Extracted records

┌────────

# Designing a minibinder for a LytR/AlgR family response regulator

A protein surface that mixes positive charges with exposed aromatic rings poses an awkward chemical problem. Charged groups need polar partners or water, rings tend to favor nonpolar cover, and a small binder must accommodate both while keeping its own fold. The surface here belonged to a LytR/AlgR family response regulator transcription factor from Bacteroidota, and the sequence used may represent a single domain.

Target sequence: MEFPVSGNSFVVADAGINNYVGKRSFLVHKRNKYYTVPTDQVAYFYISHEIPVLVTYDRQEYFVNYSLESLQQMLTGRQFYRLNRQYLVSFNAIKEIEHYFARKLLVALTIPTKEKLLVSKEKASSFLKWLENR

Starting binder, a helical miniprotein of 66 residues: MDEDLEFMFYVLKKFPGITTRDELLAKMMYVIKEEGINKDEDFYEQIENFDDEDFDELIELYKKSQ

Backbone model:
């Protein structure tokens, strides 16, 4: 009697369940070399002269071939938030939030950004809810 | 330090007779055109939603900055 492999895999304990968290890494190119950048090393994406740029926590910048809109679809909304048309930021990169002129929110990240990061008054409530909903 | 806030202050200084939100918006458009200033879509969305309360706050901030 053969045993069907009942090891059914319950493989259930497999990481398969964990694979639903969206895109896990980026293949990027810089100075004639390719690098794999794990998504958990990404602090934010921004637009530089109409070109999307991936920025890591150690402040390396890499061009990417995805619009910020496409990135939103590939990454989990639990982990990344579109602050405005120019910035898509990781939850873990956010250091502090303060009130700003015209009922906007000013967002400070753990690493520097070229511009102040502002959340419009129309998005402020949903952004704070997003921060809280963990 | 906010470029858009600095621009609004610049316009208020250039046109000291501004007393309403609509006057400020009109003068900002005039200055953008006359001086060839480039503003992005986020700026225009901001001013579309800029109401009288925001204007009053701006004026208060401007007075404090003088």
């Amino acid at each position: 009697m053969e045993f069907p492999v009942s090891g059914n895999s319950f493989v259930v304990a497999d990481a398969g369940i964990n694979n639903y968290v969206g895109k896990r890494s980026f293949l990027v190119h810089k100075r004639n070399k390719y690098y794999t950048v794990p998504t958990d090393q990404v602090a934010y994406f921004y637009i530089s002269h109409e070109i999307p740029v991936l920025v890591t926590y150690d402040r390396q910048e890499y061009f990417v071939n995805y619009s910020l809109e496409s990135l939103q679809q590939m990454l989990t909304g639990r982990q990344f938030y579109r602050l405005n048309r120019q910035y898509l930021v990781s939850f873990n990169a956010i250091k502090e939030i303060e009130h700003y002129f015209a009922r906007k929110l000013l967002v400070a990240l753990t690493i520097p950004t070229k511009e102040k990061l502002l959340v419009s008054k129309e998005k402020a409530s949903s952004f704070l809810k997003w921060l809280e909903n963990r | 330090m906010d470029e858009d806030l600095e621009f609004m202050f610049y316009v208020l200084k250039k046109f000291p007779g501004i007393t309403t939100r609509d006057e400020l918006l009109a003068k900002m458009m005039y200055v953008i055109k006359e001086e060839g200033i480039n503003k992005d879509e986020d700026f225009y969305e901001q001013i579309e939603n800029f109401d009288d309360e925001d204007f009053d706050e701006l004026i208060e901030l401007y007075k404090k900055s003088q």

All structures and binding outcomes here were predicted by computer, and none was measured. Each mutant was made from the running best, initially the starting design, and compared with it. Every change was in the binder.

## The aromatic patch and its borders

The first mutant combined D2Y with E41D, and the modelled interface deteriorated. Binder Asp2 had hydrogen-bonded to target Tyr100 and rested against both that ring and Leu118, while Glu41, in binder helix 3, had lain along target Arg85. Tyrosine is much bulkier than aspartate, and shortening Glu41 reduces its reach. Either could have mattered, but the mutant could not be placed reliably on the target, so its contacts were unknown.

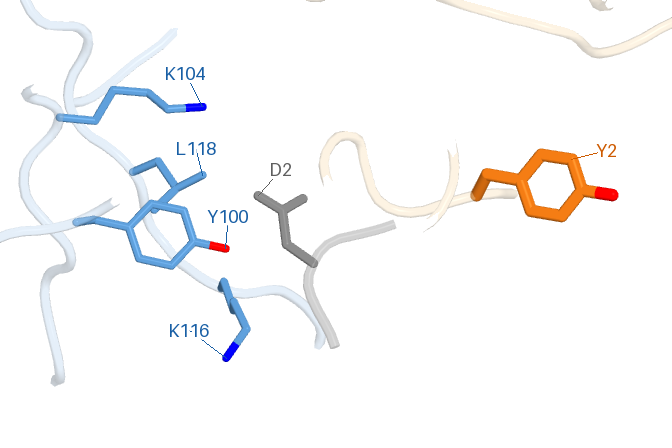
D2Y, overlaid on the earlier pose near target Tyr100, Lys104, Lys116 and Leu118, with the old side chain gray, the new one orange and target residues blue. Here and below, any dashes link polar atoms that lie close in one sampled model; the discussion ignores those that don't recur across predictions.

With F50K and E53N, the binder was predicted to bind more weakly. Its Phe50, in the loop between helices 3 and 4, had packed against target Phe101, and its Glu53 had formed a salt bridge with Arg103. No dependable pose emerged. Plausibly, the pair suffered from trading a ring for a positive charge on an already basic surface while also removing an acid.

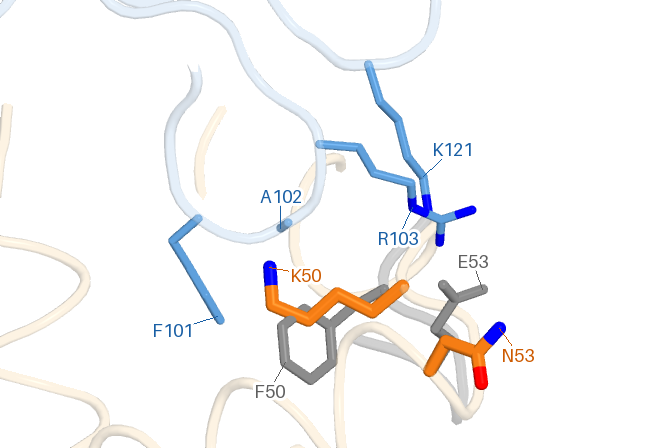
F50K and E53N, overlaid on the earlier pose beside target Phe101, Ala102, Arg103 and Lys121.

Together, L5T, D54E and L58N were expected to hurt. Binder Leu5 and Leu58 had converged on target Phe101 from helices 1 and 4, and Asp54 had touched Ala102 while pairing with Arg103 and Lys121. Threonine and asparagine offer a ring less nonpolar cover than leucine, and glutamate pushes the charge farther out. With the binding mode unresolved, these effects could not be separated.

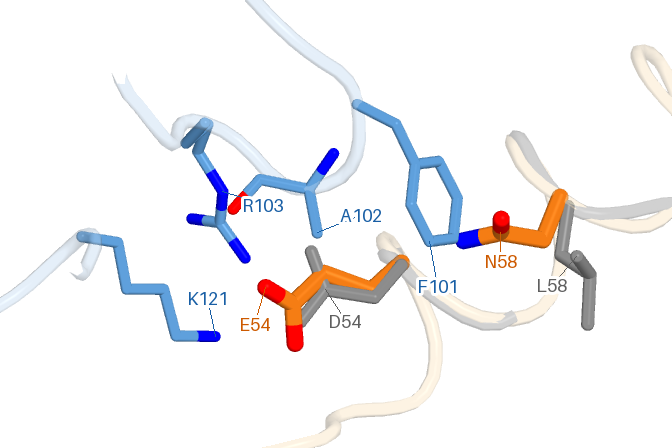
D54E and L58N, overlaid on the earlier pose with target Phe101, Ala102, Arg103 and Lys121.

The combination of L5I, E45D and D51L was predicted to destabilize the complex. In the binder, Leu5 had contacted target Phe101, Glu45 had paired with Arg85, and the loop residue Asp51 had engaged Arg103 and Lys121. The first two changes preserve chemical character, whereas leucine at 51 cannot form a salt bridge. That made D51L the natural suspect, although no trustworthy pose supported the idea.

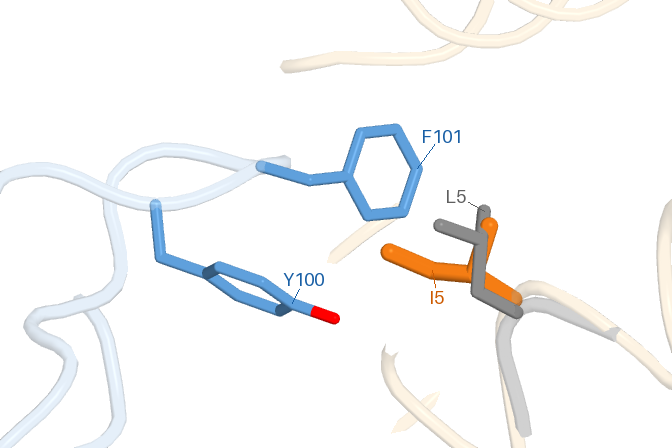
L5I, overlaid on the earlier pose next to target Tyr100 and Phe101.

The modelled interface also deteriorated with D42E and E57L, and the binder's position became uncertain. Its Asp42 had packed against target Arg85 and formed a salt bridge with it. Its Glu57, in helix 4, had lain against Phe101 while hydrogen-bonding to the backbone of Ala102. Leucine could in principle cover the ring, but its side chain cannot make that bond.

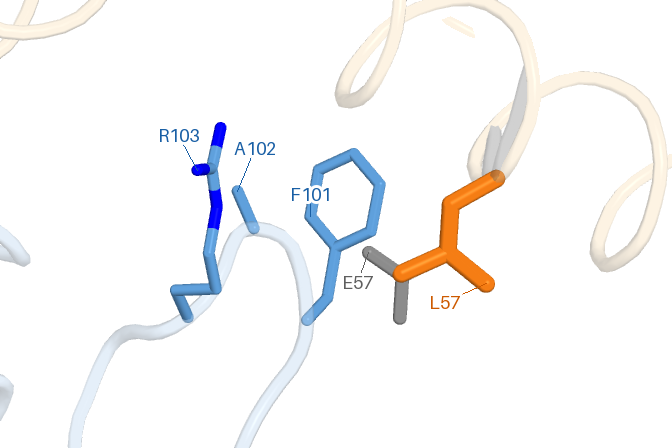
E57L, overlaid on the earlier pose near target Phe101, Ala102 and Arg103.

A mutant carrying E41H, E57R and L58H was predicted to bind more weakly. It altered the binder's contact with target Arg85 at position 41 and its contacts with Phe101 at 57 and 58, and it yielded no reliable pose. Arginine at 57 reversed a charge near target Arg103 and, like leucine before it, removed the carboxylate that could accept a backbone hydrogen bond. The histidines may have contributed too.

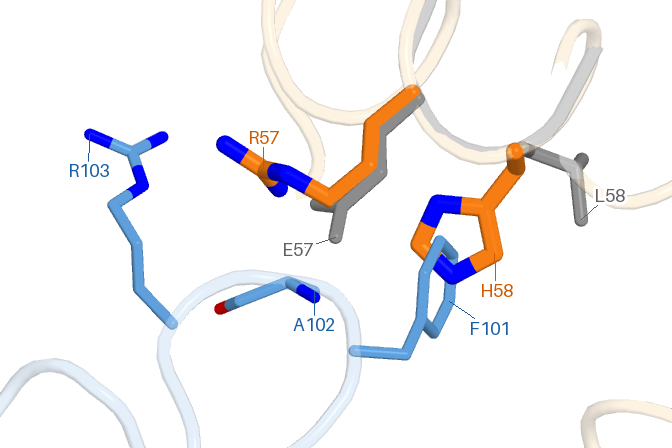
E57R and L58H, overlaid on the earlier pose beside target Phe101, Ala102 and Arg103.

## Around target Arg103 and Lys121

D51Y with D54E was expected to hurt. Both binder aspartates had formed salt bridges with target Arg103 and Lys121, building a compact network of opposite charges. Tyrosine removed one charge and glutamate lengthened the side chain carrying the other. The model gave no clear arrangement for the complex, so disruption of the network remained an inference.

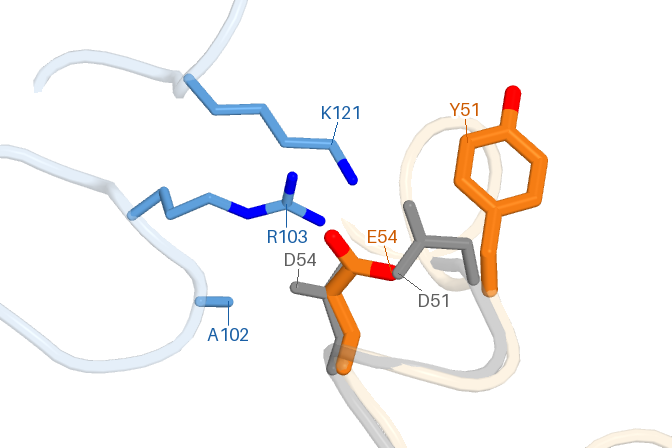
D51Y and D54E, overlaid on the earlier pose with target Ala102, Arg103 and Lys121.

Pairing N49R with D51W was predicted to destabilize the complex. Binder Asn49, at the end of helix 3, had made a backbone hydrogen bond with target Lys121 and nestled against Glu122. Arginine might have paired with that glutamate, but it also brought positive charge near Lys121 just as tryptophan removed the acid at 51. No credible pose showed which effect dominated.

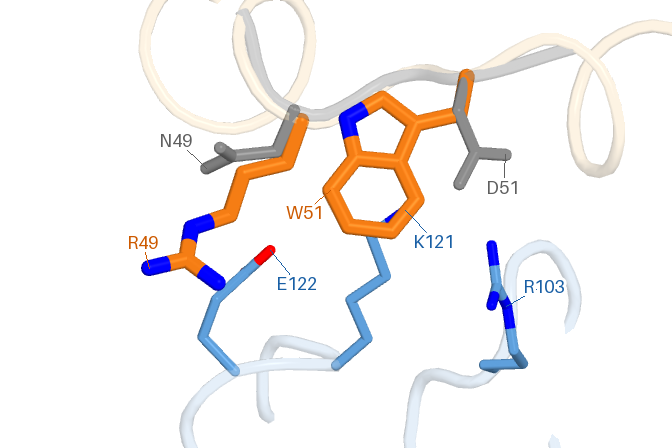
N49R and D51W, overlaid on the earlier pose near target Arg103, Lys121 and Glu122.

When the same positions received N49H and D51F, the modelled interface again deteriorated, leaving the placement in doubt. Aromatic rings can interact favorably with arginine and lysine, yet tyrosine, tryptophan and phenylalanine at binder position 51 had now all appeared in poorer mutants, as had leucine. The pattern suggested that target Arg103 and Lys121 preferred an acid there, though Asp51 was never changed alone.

└────────

### [Task objective]
Using the data above, output the line that has "The first mutant", the line that has "D54E and L58N, overlaid", and whatever lines fall between, each exactly as it stands and without pictures.

### [Your solution]
The first mutant combined D2Y with E41D, and the modelled interface deteriorated. Binder Asp2 had hydrogen-bonded to target Tyr100 and rested against both that ring and Leu118, while Glu41, in binder helix 3, had lain along target Arg85. Tyrosine is much bulkier than aspartate, and shortening Glu41 reduces its reach. Either could have mattered, but the mutant could not be placed reliably on the target, so its contacts were unknown.

D2Y, overlaid on the earlier pose near target Tyr100, Lys104, Lys116 and Leu118, with the old side chain gray, the new one orange and target residues blue. Here and below, any dashes link polar atoms that lie close in one sampled model; the discussion ignores those that don't recur across predictions.

With F50K and E53N, the binder was predicted to bind more weakly. Its Phe50, in the loop between helices 3 and 4, had packed against target Phe101, and its Glu53 had formed a salt bridge with Arg103. No dependable pose emerged. Plausibly, the pair suffered from trading a ring for a positive charge on an already basic surface while also removing an acid.

F50K and E53N, overlaid on the earlier pose beside target Phe101, Ala102, Arg103 and Lys121.

Together, L5T, D54E and L58N were expected to hurt. Binder Leu5 and Leu58 had converged on target Phe101 from helices 1 and 4, and Asp54 had touched Ala102 while pairing with Arg103 and Lys121. Threonine and asparagine offer a ring less nonpolar cover than leucine, and glutamate pushes the charge farther out. With the binding mode unresolved, these effects could not be separated.

D54E and L58N, overlaid on the earlier pose with target Phe101, Ala102, Arg103 and Lys121.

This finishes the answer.